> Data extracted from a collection
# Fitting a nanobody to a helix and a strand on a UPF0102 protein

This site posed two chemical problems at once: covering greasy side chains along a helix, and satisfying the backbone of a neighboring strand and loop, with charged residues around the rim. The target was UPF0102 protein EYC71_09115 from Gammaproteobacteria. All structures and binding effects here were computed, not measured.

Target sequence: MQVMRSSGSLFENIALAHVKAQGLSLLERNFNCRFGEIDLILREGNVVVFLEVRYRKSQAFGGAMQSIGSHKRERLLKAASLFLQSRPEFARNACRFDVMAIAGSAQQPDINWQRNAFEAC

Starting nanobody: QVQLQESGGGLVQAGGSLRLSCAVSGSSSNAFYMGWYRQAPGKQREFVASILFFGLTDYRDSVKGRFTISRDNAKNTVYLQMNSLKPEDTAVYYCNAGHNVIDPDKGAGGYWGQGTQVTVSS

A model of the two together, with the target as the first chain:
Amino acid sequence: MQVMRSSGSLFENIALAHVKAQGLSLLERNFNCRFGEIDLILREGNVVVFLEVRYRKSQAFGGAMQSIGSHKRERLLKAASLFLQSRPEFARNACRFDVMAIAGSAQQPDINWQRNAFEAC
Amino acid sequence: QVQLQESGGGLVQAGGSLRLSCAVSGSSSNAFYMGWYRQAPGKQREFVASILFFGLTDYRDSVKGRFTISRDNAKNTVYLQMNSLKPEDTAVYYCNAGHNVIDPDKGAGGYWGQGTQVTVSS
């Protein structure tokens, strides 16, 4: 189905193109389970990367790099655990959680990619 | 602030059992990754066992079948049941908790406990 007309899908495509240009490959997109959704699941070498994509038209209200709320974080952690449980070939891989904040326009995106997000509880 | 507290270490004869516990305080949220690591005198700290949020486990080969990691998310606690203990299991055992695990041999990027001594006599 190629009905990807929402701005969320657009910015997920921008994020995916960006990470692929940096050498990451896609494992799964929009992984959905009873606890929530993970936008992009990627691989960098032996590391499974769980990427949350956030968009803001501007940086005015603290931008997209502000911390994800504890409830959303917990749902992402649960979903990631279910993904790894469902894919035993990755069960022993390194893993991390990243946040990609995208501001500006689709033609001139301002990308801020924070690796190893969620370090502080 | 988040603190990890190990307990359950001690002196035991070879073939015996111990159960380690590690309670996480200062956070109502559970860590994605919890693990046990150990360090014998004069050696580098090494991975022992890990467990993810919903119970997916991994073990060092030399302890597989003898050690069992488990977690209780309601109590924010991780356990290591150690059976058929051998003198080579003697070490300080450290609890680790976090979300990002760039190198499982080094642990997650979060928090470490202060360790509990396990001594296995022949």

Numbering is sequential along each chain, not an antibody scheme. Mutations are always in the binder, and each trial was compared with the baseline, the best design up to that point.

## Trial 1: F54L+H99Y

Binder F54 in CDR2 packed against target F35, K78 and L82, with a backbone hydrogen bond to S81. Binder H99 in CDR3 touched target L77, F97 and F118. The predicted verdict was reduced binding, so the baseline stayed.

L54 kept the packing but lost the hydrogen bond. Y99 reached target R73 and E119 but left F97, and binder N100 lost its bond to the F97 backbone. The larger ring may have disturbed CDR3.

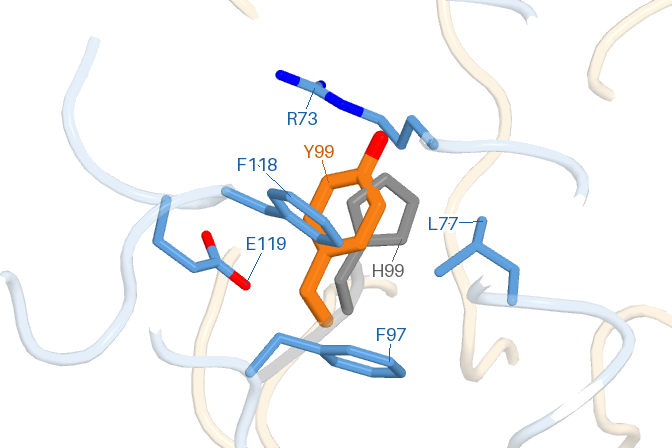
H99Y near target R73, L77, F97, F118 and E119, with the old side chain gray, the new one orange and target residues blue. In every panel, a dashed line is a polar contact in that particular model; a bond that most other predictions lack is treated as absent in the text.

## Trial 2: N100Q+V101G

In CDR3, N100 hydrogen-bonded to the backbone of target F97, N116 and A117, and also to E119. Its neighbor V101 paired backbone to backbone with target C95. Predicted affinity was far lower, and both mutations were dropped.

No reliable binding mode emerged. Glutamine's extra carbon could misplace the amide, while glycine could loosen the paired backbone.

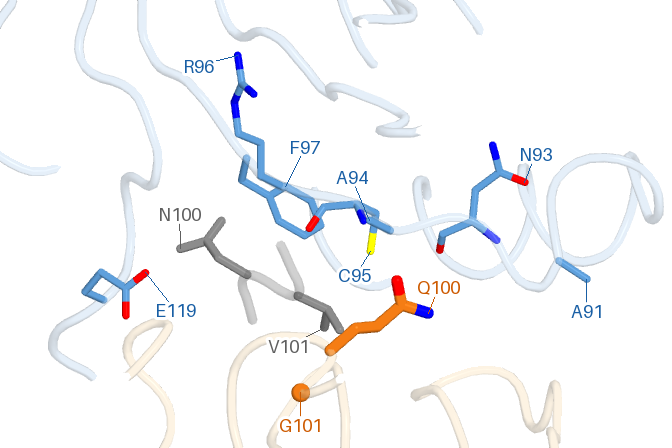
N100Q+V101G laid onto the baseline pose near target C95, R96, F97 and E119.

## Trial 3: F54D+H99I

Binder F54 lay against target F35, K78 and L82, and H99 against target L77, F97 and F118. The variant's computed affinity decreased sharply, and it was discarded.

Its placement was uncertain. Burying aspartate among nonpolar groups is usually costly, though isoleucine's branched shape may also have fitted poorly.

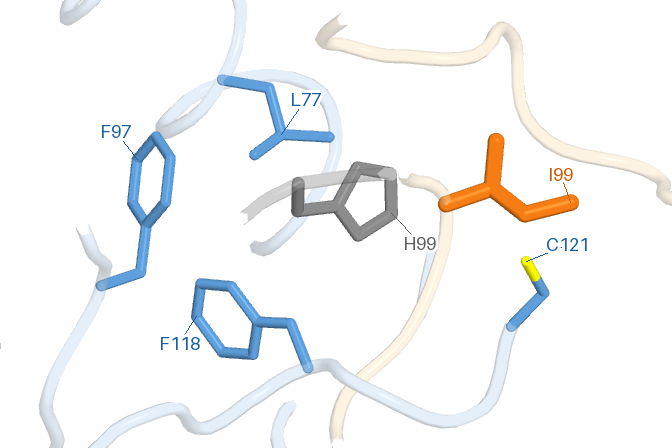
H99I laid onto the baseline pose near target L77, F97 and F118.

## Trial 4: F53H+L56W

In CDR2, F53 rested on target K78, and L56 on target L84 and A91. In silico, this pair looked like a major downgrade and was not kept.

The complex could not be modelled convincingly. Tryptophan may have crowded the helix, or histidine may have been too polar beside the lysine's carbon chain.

> Task prompt
List all lines above in which the string "carbon" appears.

> Result of this task
No reliable binding mode emerged. Glutamine's extra carbon could misplace the amide, while glycine could loosen the paired backbone.
The complex could not be modelled convincingly. Tryptophan may have crowded the helix, or histidine may have been too polar beside the lysine's carbon chain.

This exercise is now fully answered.